Indro nggak pernah berani membahas sama gue setelah malam itu dia masuk rumah dengan muka berantakan. Gue pura-pura nggak tau aja, padahal gue denger dengan jelas semua teriakan mereka di halaman.

Brian malam itu menemui gue setelah pertemuannya dengan Ayana, menceritakan semuanya dan sengaja menunggu Indri pulang. Ya tapi siapa sangka yang ditungguin dianter pulang orang lain. Gue juga yakin Indri melakukan itu dengan suatu alasan, nggak mungkin dia begitu sama Nick tanpa ada background permasalahan sebelumnya.

Tapi gue udah males nanya, gue mau lihat aja sampe kapan mereka bakal main perang-perangan tanpa duduk dan menyelesaikan semuanya baik-baik. Kampret jadi nggak pernah main ke rumah dan jarang gangguin gue di kantor.

Padahal biasanya walaupun nggak jam istirahat pun wajahnya sering menyembul di depan kubikel hanya untuk sekedar menebar sampah, misalnya:

"Ra, kalo ada kapal selam yang kapasitas maksimalnya 10 orang, pas ada 9 orang naik, ketambahan satu lagi ibu hamil trus kapalnya tenggelam, itu kenapa?"

"Kan hamil? Ya itungannya 2 orang dong, jadi kelebihan muatan."

"Salah!"

"Terus?"

"Kan kapal selam, masa ngapung? Hahahah!"

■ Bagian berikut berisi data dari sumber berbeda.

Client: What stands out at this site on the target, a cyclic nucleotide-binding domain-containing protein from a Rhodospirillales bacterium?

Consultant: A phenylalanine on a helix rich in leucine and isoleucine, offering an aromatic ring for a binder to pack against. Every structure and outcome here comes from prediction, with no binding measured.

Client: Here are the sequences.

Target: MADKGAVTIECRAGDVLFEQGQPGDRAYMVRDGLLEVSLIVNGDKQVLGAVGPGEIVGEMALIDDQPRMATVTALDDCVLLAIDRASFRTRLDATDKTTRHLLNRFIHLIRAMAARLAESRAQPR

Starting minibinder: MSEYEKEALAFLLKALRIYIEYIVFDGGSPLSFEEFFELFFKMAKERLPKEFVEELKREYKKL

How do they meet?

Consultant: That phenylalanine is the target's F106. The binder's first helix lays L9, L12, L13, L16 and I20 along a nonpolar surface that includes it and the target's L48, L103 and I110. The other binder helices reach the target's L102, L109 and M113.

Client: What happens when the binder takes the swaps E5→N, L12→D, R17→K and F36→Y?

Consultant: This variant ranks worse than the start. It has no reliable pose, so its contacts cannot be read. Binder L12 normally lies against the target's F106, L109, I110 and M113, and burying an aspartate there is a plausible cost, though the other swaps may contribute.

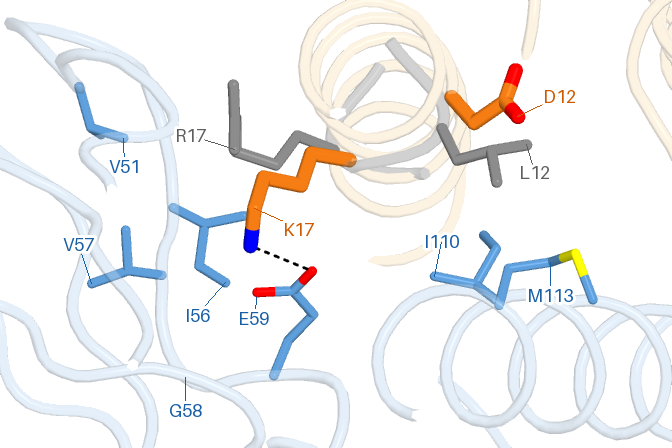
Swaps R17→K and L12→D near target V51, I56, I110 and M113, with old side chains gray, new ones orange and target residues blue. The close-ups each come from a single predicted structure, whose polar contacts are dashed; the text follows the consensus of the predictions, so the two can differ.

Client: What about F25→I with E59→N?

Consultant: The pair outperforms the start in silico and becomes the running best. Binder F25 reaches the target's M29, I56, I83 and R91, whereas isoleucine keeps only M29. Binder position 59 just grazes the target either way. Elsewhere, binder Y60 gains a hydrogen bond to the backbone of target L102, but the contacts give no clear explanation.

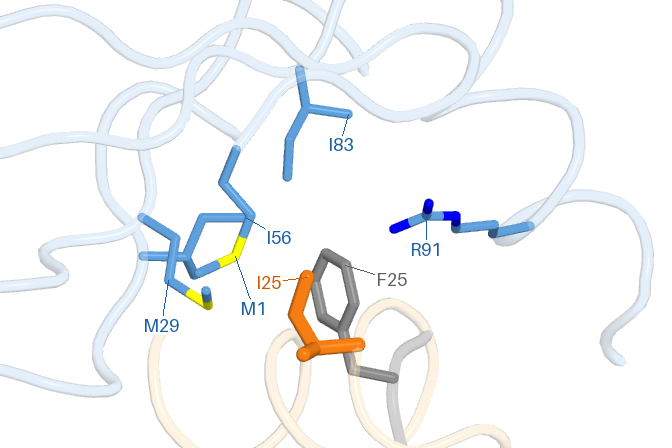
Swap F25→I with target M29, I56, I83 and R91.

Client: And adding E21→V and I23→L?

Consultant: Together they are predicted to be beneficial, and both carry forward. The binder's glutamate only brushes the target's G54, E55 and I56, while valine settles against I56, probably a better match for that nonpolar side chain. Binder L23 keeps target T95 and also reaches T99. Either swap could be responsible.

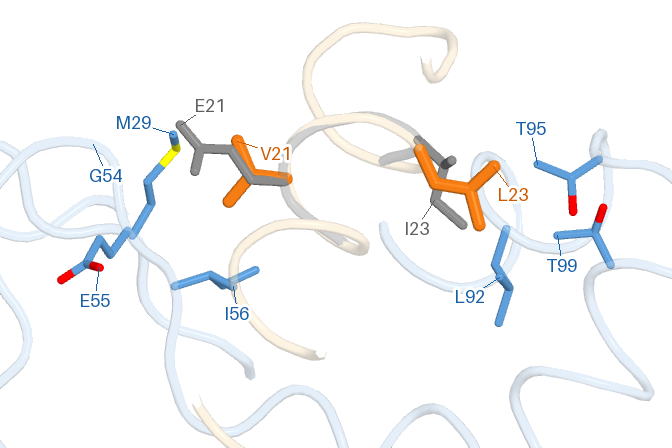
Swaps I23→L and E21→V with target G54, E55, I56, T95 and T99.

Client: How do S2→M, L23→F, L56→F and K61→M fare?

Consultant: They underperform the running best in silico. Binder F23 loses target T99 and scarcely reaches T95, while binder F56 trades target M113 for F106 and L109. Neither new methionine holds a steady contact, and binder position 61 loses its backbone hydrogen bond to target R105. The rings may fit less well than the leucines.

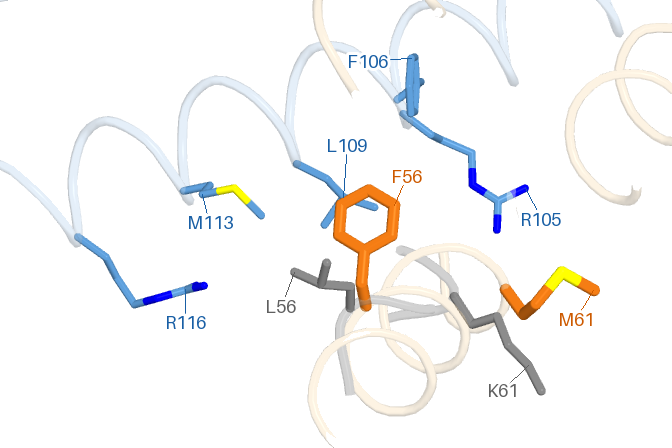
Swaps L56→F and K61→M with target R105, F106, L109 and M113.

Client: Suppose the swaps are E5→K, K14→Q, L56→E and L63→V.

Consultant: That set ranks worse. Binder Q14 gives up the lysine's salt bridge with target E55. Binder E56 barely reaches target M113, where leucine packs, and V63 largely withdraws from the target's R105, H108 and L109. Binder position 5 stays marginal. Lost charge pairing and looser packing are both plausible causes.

"Bedebaaaah! Balik nggak lu?!"

"Males gue, Agustino lagi badmood, jutek."

"Kapan sih nggak jutek?"

"Iya juga. Aneh lu, naksir begituan."

"HEH!!"

Gue akan mengancam menyambitnya dengan pencil case lalu dia akan kembali ke ruangannya sambil ketawa ngacir.

Minggu-minggu ini ruangan gue jadi sepi karena nggak ada dia mondar-mandir, sehingga nggak ada juga kasak-kusuk dari fanclub dia macem si Ocha cs. Tiap Brian yang masuk mereka kerjaannya pada bisik-bisik tetangga. Ya orangnya juga nanggepin senyam-senyum sih, gimana nggak tambah heboh? Kalo gue tanya jawabannya selalu

"Aduh, Mba.. kalo senyum itu loh. Ngelunturin pertahanan orang."

"Kalo pake baju singset bener Mba Dir. Pengen meluuuk.."

"Iya, gemesh Mba Dir, kayak kucing.. Minta dielus.."

KUCING GARONG kali.. gue membatin. Nista banget ini imajinasi tim gue.

Saat tengah membuat laporan hape gue bergetar.

Indrika is calling..

"Apaan?"

"Mak bensin si Egi abis ini lubangnya kanan apa kiri ya? Buruan gue udah mau nyampe pom malu nih kalo salah!"

"Kiri lah! Yaelah mobil sendiri kagak hapal. Makanya jangan males bawa!"

"Kan mobil lu! Enak banget nyuruh mentang-mentang punya driver pribadi sekarang. Yaudah, bye."

Gue ketawa setelah menutup telpon. Masih aja dengan kecongekannya dia nggak inget tangkinya di kanan apa di kiri. Semenjak gue kadang-kadang dijemput kalo ke kantor (yak, berdehem dulu), Indro gue tugasin untuk bawa mobil gue biar tetep dipanasin dan nggak nganggur di rumah. Dia paling males kalo disuruh nyetir makanya selama ini selalu ngojol kemana-mana.